[Records contained in a dataset]
##########

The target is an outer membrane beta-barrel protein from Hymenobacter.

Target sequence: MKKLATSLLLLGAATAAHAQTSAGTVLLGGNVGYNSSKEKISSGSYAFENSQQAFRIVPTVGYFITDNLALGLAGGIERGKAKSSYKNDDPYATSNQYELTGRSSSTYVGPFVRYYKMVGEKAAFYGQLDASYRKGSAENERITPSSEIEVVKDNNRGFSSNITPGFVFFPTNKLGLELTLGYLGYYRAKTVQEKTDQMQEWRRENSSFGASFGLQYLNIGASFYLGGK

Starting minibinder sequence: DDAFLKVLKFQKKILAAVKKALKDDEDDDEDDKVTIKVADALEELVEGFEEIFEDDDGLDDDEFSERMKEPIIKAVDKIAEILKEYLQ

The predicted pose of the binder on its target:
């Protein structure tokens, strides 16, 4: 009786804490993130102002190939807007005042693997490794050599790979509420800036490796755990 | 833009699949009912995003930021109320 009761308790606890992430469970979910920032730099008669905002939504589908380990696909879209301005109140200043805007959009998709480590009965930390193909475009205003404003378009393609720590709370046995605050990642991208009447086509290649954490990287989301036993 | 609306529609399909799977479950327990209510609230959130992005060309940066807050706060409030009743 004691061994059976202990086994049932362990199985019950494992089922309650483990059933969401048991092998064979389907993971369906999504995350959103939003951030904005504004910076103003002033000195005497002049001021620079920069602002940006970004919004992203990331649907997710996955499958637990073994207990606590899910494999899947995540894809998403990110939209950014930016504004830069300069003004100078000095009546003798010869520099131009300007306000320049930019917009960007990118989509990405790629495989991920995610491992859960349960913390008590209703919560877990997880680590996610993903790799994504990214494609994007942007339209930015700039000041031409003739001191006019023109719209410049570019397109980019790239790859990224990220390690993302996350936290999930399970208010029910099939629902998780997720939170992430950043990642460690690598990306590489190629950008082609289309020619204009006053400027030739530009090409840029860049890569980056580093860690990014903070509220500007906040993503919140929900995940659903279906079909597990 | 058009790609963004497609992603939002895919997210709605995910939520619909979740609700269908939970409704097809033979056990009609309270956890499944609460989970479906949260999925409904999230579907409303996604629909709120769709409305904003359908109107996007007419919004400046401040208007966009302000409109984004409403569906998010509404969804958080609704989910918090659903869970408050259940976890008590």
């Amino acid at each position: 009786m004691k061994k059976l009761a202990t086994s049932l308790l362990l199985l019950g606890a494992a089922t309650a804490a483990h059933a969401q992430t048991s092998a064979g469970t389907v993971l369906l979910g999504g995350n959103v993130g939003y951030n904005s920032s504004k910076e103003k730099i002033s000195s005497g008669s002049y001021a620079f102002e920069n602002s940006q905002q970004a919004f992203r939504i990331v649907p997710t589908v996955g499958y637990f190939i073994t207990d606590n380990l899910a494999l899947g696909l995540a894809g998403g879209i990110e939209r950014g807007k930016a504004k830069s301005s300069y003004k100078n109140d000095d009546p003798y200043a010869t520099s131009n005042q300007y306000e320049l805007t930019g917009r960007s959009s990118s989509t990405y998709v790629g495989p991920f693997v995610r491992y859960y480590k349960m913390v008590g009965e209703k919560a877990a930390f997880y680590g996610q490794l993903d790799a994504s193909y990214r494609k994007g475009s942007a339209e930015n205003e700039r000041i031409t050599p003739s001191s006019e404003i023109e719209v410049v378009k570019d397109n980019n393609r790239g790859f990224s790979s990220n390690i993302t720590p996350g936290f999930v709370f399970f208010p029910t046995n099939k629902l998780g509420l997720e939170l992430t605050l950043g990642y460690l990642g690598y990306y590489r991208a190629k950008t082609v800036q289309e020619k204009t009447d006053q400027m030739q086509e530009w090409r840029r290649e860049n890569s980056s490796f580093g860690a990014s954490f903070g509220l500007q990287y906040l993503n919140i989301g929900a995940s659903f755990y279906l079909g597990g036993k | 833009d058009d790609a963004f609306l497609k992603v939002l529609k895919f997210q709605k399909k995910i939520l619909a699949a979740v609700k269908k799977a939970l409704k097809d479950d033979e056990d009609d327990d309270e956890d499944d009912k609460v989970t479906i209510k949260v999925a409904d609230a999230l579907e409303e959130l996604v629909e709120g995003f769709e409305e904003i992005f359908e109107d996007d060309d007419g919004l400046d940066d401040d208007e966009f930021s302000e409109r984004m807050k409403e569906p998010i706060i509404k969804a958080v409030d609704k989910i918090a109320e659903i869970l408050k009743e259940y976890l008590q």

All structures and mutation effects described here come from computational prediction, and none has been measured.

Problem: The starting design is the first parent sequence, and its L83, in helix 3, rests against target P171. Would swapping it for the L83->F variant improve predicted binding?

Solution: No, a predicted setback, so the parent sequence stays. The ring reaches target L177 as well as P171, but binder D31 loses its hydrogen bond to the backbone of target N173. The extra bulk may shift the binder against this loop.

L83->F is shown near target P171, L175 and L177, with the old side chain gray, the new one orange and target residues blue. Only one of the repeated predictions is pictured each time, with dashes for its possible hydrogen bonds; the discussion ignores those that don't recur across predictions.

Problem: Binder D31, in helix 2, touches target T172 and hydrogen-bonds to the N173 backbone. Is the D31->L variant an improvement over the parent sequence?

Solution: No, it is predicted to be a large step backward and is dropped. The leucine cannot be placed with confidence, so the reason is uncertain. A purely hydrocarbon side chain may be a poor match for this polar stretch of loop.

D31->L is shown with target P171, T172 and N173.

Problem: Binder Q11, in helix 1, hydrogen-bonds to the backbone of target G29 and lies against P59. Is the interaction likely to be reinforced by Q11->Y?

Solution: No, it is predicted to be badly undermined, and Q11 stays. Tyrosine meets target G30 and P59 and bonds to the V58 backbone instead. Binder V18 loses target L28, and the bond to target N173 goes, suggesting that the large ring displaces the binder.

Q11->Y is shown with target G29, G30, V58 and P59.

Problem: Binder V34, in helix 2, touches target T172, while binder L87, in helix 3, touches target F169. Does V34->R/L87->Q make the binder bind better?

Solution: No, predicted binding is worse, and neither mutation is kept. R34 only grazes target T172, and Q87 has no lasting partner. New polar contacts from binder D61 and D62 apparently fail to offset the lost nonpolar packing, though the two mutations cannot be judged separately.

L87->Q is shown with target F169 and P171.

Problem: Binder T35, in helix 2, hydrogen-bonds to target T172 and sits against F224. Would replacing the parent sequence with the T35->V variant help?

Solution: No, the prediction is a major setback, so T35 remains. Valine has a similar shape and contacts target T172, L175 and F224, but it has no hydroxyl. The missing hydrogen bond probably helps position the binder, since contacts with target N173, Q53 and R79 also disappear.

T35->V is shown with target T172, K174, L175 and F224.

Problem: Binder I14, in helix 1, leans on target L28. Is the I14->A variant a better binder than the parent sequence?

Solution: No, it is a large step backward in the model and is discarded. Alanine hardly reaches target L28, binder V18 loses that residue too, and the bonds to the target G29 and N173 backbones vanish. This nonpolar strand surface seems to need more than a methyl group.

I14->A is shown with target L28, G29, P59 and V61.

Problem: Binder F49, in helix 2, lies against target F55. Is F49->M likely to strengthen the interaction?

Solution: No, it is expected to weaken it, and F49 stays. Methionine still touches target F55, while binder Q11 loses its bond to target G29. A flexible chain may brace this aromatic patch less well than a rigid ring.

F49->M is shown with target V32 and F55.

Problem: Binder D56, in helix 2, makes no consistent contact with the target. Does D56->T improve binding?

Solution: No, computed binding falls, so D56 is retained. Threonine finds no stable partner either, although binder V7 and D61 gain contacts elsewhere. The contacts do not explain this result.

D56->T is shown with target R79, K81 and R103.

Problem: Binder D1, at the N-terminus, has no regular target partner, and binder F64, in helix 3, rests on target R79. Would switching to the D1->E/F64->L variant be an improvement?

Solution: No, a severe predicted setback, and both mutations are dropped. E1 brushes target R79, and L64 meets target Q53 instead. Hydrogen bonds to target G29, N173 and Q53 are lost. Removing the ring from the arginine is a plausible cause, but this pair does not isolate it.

##########

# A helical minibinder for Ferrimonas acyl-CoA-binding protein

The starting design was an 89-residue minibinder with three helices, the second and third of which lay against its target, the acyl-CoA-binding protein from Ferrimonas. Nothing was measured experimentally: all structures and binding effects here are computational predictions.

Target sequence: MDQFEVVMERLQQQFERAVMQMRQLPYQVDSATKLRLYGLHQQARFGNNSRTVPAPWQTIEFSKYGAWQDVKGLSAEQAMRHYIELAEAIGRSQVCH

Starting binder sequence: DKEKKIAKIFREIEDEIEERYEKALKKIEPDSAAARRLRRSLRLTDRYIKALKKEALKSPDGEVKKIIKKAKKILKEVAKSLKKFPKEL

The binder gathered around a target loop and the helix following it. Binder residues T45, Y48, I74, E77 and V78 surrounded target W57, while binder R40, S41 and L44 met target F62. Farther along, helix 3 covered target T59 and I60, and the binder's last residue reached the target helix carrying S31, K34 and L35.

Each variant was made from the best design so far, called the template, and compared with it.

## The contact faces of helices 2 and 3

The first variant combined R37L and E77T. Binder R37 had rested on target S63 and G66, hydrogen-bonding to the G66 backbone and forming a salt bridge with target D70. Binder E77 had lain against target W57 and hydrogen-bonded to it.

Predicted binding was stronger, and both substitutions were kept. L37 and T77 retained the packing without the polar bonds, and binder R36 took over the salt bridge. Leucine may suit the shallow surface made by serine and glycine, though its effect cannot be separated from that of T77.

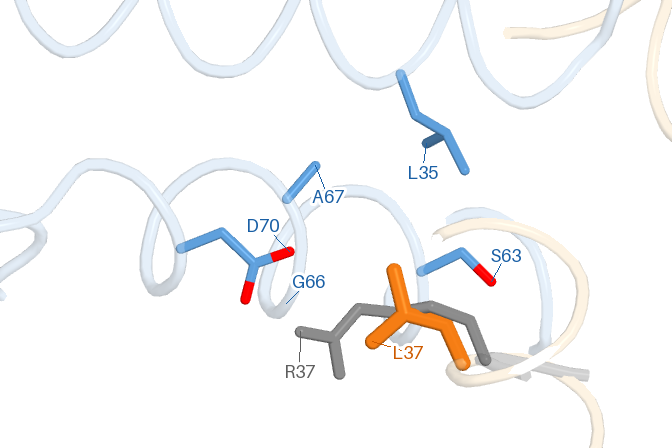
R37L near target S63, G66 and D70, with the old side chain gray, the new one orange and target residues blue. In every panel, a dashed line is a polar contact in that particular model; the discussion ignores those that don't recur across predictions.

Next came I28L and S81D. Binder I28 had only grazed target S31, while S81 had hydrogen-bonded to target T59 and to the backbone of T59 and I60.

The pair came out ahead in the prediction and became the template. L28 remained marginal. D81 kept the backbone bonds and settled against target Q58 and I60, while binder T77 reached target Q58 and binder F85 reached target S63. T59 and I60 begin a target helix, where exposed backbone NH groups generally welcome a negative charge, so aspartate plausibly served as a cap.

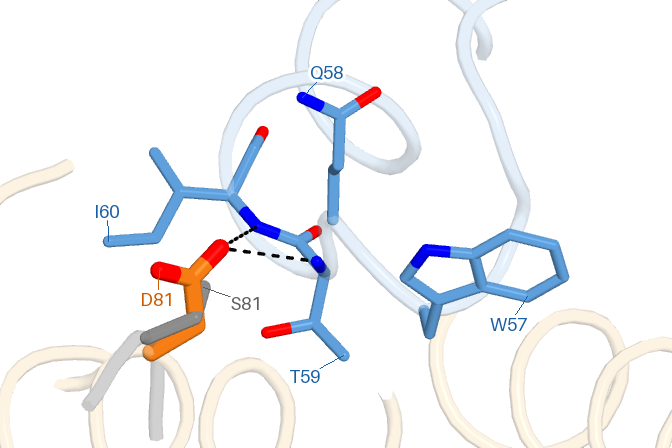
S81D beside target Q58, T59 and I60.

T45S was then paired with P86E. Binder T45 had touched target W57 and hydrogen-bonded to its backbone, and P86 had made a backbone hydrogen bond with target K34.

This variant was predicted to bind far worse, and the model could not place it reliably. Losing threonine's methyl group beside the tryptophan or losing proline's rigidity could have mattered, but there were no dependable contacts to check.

##########

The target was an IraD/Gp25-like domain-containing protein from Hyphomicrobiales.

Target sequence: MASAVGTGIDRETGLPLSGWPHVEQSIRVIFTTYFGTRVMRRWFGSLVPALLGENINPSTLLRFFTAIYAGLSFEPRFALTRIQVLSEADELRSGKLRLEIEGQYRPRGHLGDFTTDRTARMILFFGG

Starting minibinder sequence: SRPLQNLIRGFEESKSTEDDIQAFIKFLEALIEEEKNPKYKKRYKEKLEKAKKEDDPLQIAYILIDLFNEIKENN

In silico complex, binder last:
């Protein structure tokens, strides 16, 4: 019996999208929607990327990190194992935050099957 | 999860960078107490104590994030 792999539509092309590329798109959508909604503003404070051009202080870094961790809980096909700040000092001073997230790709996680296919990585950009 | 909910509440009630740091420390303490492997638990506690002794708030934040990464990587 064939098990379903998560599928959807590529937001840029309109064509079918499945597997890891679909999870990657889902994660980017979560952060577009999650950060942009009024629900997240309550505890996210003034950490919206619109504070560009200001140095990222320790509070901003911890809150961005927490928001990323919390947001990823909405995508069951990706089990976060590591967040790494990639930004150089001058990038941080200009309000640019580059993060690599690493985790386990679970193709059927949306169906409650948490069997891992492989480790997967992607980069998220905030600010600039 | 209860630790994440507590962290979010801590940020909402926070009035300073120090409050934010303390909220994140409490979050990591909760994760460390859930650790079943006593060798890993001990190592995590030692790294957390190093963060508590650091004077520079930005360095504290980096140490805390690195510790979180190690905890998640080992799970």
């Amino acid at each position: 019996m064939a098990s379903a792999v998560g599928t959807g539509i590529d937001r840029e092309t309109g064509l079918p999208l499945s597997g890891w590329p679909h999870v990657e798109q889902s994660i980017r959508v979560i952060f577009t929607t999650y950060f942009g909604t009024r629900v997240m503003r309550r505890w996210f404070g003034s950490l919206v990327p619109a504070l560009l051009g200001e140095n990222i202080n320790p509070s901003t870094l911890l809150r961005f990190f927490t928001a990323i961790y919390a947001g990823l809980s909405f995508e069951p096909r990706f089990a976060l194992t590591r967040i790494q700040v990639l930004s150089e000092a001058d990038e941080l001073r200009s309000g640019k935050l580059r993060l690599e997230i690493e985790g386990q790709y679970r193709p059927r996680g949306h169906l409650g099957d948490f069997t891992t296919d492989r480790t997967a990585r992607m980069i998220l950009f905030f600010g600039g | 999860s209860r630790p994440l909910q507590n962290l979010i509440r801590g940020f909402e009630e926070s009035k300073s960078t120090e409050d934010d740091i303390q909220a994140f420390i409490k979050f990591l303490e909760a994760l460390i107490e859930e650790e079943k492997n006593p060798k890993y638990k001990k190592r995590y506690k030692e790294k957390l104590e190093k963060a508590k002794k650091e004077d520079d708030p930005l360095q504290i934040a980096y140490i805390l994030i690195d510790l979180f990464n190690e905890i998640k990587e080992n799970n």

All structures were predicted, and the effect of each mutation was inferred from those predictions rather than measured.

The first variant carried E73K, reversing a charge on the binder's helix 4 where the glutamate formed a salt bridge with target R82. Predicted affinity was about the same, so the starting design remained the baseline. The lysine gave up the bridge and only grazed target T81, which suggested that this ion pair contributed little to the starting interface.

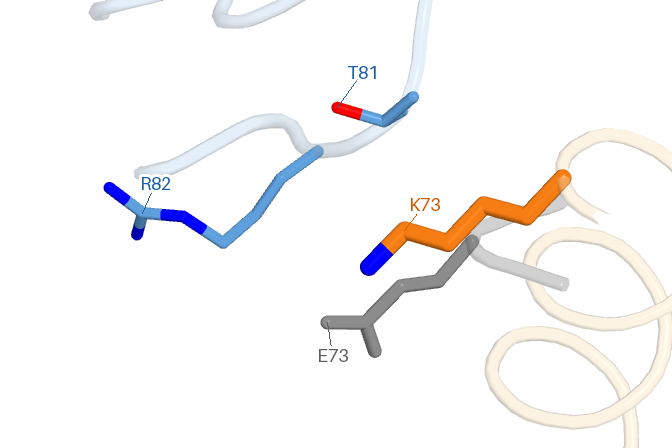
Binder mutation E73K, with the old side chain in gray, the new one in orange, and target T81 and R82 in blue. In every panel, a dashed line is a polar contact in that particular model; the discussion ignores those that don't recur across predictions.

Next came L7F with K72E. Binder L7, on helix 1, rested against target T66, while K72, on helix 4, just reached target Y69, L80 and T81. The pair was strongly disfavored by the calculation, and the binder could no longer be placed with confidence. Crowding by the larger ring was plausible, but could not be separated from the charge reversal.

##########

**What you should do**. Out of the records above, pull each line containing the word "better".

**Output**.
Problem: Binder V34, in helix 2, touches target T172, while binder L87, in helix 3, touches target F169. Does V34->R/L87->Q make the binder bind better?
Problem: Binder I14, in helix 1, leans on target L28. Is the I14->A variant a better binder than the parent sequence?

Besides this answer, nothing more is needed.